Stored items from a collection
::::::::

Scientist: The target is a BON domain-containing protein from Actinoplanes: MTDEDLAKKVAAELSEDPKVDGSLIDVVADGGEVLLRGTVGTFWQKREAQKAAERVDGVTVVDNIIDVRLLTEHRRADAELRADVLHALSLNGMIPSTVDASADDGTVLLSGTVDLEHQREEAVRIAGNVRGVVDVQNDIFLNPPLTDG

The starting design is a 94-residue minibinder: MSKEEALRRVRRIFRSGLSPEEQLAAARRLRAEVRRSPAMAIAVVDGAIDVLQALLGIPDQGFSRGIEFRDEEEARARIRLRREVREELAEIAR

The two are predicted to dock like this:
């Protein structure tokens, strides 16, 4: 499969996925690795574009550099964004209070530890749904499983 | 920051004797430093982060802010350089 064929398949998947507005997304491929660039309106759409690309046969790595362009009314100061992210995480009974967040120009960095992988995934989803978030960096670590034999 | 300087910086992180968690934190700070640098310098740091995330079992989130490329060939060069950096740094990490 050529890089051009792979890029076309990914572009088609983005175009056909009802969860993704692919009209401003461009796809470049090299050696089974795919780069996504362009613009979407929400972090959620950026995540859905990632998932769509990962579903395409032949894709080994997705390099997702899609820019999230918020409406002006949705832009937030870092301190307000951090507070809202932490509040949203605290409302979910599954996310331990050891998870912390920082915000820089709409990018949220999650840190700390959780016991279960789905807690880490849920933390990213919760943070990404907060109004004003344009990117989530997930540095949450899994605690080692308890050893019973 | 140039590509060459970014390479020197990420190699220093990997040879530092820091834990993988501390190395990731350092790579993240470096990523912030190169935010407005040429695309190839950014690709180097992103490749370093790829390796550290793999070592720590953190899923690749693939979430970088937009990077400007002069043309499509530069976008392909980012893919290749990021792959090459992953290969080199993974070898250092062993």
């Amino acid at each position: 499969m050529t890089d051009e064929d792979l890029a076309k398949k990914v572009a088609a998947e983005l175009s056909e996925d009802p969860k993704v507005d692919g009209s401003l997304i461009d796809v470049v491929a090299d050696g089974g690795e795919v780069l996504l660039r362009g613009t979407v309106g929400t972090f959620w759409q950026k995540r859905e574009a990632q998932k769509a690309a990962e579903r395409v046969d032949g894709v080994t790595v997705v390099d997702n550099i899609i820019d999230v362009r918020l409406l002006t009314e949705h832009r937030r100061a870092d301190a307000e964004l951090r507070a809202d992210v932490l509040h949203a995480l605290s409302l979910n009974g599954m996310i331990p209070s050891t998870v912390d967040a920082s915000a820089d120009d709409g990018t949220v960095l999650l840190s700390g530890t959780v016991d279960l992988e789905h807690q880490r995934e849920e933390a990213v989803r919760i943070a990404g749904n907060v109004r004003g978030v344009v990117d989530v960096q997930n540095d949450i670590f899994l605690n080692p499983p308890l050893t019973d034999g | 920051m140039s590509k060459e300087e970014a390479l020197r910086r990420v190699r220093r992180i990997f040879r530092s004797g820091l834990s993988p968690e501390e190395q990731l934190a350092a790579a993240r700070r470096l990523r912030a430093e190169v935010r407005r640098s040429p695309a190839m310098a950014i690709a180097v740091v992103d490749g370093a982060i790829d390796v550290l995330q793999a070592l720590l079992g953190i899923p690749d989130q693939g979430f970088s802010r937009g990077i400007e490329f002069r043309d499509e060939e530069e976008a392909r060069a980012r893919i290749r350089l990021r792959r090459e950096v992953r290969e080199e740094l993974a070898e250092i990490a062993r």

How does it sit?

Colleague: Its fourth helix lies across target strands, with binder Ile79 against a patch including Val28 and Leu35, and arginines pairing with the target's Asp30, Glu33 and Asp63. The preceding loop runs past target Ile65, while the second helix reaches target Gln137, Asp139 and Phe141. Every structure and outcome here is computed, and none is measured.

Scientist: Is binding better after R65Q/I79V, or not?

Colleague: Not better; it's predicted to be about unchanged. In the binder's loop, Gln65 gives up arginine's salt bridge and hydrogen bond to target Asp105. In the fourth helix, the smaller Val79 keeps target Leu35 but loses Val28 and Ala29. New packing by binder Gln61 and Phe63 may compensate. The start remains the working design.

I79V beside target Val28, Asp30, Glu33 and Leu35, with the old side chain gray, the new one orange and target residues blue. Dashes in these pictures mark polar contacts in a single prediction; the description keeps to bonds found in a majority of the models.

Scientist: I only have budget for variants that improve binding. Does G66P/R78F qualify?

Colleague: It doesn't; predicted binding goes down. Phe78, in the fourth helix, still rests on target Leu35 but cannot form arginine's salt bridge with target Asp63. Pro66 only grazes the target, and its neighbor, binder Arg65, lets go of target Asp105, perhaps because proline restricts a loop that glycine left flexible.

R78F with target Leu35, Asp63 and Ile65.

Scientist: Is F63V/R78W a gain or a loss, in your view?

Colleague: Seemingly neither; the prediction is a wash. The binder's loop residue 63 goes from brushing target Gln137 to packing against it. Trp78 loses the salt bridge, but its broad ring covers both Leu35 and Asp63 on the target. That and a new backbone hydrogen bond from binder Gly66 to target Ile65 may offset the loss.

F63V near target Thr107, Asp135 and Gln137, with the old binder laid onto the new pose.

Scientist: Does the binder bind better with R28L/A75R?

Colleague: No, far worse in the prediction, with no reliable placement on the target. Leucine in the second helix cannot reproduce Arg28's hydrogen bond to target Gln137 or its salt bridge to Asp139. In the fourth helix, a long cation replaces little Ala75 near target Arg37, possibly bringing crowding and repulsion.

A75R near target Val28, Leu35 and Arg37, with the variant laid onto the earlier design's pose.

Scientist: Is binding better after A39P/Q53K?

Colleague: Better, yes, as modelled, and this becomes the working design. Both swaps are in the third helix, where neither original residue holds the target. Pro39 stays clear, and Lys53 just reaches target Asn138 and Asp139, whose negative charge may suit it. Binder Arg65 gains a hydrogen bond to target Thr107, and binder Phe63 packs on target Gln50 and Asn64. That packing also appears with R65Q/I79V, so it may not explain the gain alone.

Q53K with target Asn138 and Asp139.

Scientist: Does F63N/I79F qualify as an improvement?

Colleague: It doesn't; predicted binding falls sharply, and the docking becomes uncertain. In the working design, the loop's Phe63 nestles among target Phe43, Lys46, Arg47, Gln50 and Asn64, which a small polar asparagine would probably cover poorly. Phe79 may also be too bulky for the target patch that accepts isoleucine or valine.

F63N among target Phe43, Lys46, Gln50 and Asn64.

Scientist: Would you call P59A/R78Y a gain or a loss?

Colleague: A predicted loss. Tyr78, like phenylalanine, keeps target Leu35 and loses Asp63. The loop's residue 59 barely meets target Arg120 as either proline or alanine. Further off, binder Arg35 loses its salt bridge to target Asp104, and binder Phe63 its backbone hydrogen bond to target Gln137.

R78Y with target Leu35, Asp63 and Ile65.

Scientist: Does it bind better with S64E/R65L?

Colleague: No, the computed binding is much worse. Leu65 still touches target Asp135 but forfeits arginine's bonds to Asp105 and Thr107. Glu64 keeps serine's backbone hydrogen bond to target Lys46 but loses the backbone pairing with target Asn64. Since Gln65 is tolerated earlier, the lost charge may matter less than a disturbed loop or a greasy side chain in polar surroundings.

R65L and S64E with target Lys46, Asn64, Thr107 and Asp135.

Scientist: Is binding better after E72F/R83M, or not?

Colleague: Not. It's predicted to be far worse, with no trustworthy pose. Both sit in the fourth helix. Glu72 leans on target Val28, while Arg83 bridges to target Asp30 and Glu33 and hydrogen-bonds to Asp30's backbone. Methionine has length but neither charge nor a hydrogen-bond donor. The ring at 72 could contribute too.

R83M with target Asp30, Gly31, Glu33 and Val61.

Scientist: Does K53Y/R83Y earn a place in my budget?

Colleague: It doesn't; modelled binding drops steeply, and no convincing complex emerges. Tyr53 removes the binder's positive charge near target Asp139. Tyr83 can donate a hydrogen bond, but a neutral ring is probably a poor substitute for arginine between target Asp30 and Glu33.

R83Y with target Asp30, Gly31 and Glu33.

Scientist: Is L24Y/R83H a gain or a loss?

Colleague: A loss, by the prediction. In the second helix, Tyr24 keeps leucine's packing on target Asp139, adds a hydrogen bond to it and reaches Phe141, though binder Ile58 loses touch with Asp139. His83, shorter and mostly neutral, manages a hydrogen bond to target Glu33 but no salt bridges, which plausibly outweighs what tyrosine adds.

::::::::

[Task requirements] Please reproduce, exactly as they appear above, the lines from the line containing "R83Y with target Asp30, Gly31 and Glu33." up to and including the line containing "Scientist: Is L24Y/R83H a gain or a loss?".

[Task solution]
R83Y with target Asp30, Gly31 and Glu33.

Scientist: Is L24Y/R83H a gain or a loss?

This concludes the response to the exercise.